Excerpts from a dataset:
::::::::::

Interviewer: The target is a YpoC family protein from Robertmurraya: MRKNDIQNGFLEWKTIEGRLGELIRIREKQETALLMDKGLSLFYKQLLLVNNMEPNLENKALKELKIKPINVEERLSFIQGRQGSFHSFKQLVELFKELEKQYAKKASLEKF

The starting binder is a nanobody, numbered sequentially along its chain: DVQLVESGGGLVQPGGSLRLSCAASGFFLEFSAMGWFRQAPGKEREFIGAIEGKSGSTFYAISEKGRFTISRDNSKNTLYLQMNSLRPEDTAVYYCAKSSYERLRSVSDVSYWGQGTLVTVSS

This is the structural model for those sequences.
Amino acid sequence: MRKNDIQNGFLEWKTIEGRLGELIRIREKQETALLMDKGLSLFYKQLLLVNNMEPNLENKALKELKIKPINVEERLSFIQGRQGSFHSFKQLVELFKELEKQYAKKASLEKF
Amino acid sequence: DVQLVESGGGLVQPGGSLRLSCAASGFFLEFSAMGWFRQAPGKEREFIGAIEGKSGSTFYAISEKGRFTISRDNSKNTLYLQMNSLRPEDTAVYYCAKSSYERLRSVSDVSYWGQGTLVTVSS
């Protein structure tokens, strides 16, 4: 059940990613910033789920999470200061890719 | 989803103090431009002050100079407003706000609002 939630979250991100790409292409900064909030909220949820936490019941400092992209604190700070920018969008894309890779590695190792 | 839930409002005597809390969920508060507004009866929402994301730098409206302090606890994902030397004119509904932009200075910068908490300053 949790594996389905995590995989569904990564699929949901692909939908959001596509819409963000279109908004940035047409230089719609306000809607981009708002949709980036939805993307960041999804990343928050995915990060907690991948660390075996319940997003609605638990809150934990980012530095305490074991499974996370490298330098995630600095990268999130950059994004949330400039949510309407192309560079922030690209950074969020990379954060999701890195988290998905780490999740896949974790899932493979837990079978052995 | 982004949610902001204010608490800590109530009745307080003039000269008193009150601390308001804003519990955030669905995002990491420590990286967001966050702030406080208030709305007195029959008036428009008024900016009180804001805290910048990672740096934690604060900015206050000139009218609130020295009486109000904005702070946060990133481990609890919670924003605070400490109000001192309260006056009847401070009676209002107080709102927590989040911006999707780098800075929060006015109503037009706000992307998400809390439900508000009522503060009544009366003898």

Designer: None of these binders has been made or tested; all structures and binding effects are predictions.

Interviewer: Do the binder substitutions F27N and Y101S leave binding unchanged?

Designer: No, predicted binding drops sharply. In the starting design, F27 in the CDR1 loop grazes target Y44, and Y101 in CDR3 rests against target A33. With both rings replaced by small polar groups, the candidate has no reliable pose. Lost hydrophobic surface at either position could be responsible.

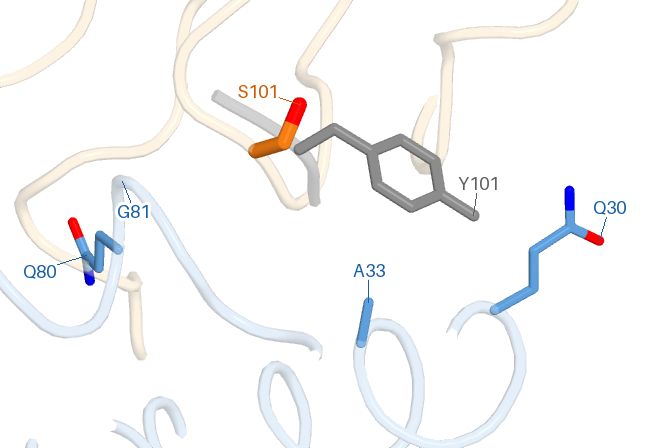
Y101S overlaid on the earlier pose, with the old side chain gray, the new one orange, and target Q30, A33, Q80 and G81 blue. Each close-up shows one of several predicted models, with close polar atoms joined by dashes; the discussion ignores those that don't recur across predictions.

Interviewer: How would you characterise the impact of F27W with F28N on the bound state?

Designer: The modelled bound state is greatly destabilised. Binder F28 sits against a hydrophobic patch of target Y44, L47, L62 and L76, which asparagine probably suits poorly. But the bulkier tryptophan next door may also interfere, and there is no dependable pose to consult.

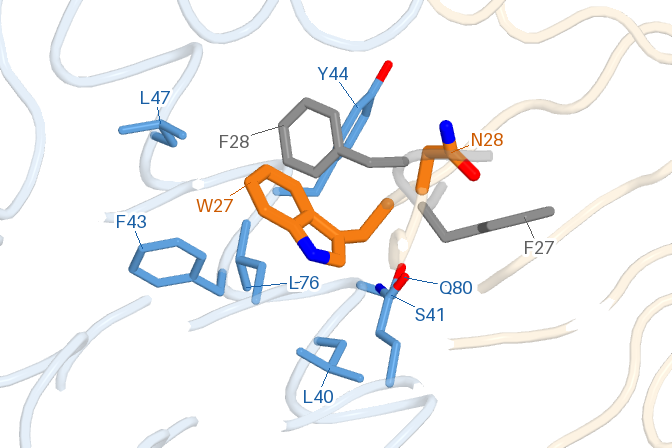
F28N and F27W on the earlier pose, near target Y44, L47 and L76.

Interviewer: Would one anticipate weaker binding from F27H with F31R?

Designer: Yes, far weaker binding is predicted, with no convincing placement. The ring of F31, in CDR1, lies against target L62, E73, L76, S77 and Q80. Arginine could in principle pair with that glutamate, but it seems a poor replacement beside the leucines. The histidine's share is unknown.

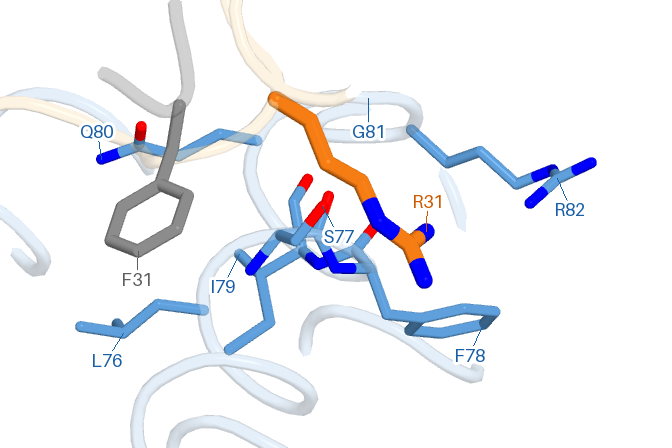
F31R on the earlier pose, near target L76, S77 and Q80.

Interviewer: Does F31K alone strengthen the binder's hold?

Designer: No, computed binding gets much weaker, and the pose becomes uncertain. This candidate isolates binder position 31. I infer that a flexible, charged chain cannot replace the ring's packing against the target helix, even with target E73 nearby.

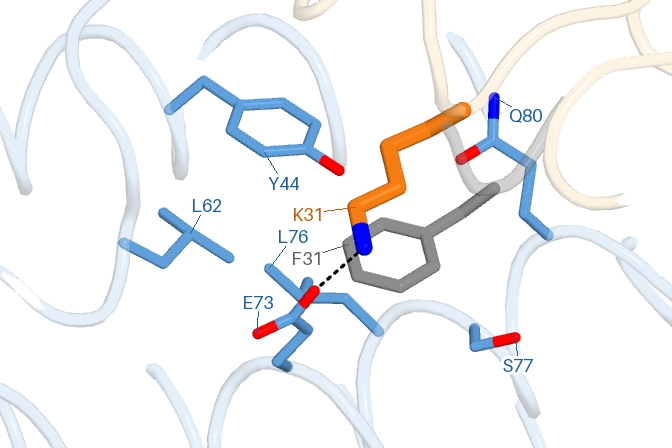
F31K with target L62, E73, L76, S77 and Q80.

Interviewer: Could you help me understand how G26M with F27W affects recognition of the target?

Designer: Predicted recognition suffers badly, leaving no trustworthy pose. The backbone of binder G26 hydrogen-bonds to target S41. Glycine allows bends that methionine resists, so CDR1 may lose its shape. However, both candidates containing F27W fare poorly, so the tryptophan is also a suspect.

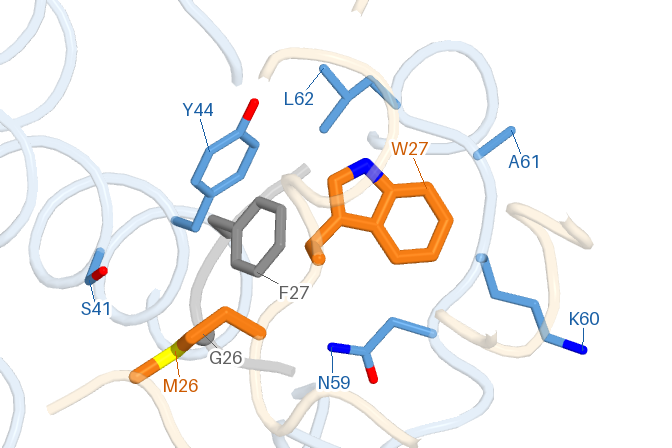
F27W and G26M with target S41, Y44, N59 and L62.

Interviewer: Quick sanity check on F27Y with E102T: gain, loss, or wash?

::::::::::

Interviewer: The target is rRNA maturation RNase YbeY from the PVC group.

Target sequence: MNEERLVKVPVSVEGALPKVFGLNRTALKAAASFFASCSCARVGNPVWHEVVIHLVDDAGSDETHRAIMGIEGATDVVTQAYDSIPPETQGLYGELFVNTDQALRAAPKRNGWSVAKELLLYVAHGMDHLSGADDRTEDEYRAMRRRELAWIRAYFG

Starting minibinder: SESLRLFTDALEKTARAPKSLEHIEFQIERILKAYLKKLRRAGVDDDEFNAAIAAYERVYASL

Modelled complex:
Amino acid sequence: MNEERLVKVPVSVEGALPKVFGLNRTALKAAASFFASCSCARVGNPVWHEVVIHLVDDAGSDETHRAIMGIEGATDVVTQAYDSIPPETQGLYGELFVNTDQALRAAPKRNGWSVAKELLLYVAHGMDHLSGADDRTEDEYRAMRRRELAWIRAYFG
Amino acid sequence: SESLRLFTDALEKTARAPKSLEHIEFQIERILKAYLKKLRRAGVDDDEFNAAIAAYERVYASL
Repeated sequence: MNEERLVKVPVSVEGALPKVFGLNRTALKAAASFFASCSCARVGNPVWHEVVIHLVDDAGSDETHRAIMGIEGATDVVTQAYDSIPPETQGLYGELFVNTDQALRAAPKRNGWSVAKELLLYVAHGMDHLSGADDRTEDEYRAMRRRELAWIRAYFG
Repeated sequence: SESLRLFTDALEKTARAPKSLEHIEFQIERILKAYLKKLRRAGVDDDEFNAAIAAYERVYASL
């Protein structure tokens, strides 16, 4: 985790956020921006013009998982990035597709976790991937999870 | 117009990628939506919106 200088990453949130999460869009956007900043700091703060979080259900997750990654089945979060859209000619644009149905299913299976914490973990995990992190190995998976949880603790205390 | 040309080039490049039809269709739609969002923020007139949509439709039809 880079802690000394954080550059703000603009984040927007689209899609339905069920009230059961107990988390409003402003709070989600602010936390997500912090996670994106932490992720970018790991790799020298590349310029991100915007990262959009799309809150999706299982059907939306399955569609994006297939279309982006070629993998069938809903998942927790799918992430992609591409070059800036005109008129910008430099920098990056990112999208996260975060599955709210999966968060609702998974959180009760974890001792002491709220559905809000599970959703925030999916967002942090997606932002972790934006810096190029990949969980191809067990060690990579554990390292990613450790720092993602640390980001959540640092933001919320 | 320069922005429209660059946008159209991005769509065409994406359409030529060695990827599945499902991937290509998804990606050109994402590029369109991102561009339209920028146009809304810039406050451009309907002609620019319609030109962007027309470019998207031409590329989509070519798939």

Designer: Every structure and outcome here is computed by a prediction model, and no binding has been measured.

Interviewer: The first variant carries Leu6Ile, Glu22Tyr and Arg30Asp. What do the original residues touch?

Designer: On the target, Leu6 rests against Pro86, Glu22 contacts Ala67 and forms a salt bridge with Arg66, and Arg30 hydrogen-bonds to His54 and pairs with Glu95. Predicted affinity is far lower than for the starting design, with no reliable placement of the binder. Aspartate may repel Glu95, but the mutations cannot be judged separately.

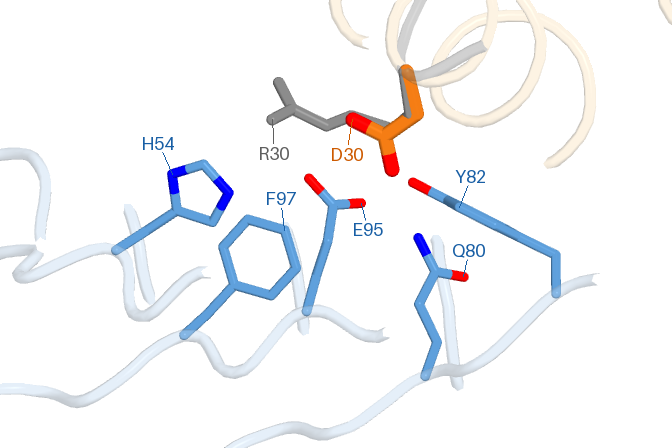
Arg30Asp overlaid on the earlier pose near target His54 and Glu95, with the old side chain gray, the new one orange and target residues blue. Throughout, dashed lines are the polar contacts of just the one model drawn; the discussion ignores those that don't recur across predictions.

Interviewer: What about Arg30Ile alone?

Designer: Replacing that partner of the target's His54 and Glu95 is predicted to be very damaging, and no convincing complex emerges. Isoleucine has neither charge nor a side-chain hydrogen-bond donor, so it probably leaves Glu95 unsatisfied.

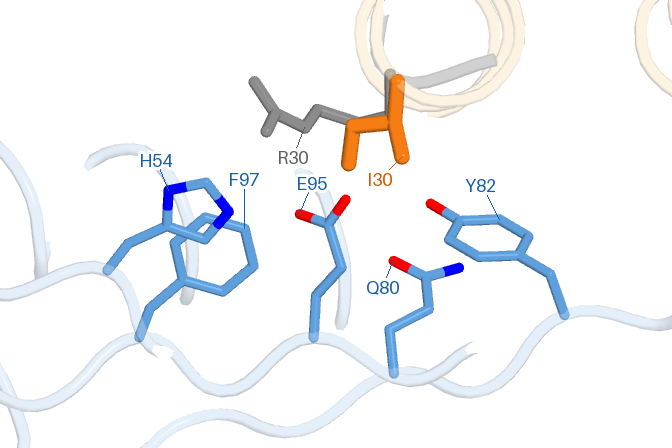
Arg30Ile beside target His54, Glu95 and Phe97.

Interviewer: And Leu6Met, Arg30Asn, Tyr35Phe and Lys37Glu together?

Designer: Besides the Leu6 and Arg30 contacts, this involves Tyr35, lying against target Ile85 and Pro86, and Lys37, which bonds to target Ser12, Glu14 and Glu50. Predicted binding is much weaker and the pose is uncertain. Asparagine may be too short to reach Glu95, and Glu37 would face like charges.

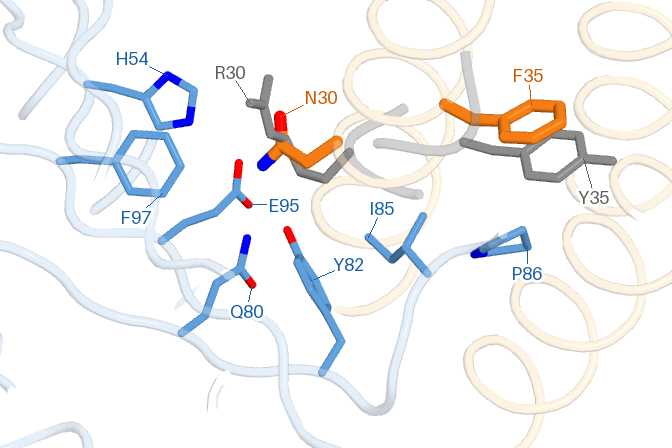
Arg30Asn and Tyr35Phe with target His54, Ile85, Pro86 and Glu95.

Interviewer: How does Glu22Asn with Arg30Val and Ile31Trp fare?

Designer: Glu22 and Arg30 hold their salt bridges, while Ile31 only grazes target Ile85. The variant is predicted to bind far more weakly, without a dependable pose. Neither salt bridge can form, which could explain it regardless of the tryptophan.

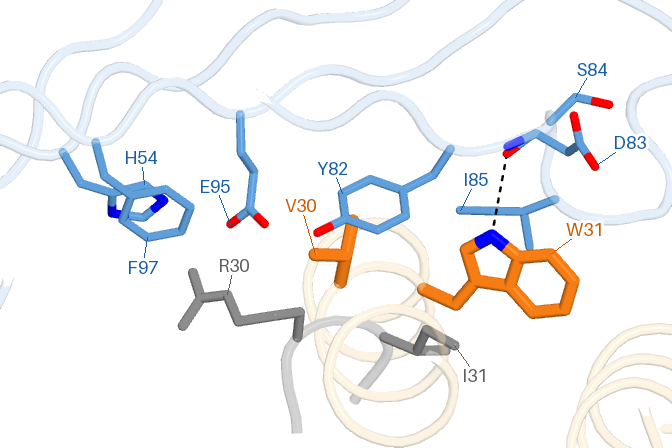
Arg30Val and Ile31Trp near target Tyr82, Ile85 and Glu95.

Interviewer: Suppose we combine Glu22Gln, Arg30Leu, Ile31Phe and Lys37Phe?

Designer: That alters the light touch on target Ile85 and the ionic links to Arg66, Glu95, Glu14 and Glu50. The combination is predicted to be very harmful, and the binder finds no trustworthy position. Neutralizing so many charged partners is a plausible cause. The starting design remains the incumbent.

::::::::::

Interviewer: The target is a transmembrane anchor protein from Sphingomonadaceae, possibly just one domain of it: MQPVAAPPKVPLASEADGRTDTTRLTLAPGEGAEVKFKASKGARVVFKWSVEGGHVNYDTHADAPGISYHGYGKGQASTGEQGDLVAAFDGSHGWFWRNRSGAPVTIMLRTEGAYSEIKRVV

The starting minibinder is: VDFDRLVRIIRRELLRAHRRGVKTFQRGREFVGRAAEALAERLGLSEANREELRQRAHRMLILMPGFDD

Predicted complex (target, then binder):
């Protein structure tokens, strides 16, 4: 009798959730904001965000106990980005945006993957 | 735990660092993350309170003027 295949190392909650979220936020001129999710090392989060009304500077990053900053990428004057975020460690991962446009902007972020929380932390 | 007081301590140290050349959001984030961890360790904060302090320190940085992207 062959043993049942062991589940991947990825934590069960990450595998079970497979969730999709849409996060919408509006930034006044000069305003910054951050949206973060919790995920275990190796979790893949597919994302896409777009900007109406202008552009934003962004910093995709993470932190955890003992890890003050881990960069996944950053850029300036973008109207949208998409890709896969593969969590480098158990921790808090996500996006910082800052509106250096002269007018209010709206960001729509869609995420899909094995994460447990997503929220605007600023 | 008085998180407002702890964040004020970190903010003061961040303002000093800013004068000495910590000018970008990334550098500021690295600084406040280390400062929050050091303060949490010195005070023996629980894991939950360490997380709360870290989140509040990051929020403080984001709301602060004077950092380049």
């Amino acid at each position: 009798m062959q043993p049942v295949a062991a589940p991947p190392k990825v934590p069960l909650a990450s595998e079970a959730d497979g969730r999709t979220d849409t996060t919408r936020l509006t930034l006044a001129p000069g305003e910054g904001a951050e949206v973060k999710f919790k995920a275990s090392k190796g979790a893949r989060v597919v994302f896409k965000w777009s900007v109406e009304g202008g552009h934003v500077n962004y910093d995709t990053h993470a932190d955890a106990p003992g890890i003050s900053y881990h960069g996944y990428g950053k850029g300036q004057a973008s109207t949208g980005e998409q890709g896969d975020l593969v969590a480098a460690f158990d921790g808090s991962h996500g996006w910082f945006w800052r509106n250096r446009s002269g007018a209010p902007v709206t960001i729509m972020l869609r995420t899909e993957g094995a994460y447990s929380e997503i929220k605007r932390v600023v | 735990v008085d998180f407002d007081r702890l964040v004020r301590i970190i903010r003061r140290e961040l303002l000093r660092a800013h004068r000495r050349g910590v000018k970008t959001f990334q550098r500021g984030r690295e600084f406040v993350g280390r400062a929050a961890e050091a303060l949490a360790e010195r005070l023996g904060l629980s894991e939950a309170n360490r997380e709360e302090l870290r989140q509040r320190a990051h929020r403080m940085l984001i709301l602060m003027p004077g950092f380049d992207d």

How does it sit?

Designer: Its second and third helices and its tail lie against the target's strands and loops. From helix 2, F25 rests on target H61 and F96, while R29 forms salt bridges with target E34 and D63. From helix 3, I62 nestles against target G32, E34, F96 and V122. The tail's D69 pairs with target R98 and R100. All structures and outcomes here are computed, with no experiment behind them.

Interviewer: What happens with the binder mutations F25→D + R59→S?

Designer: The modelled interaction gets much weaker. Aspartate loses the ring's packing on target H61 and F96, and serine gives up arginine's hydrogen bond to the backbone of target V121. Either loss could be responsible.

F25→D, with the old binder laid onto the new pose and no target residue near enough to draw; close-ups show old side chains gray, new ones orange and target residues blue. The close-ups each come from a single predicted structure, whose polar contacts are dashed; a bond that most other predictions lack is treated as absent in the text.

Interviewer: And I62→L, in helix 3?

::::::::::

Your objective >> All lines above between those holding "Interviewer: The target is a YpoC" and "This is the", inclusive, must be set down unchanged, and no other line may be included.

Solution below >>
Interviewer: The target is a YpoC family protein from Robertmurraya: MRKNDIQNGFLEWKTIEGRLGELIRIREKQETALLMDKGLSLFYKQLLLVNNMEPNLENKALKELKIKPINVEERLSFIQGRQGSFHSFKQLVELFKELEKQYAKKASLEKF

The starting binder is a nanobody, numbered sequentially along its chain: DVQLVESGGGLVQPGGSLRLSCAASGFFLEFSAMGWFRQAPGKEREFIGAIEGKSGSTFYAISEKGRFTISRDNSKNTLYLQMNSLRPEDTAVYYCAKSSYERLRSVSDVSYWGQGTLVTVSS

This is the structural model for those sequences.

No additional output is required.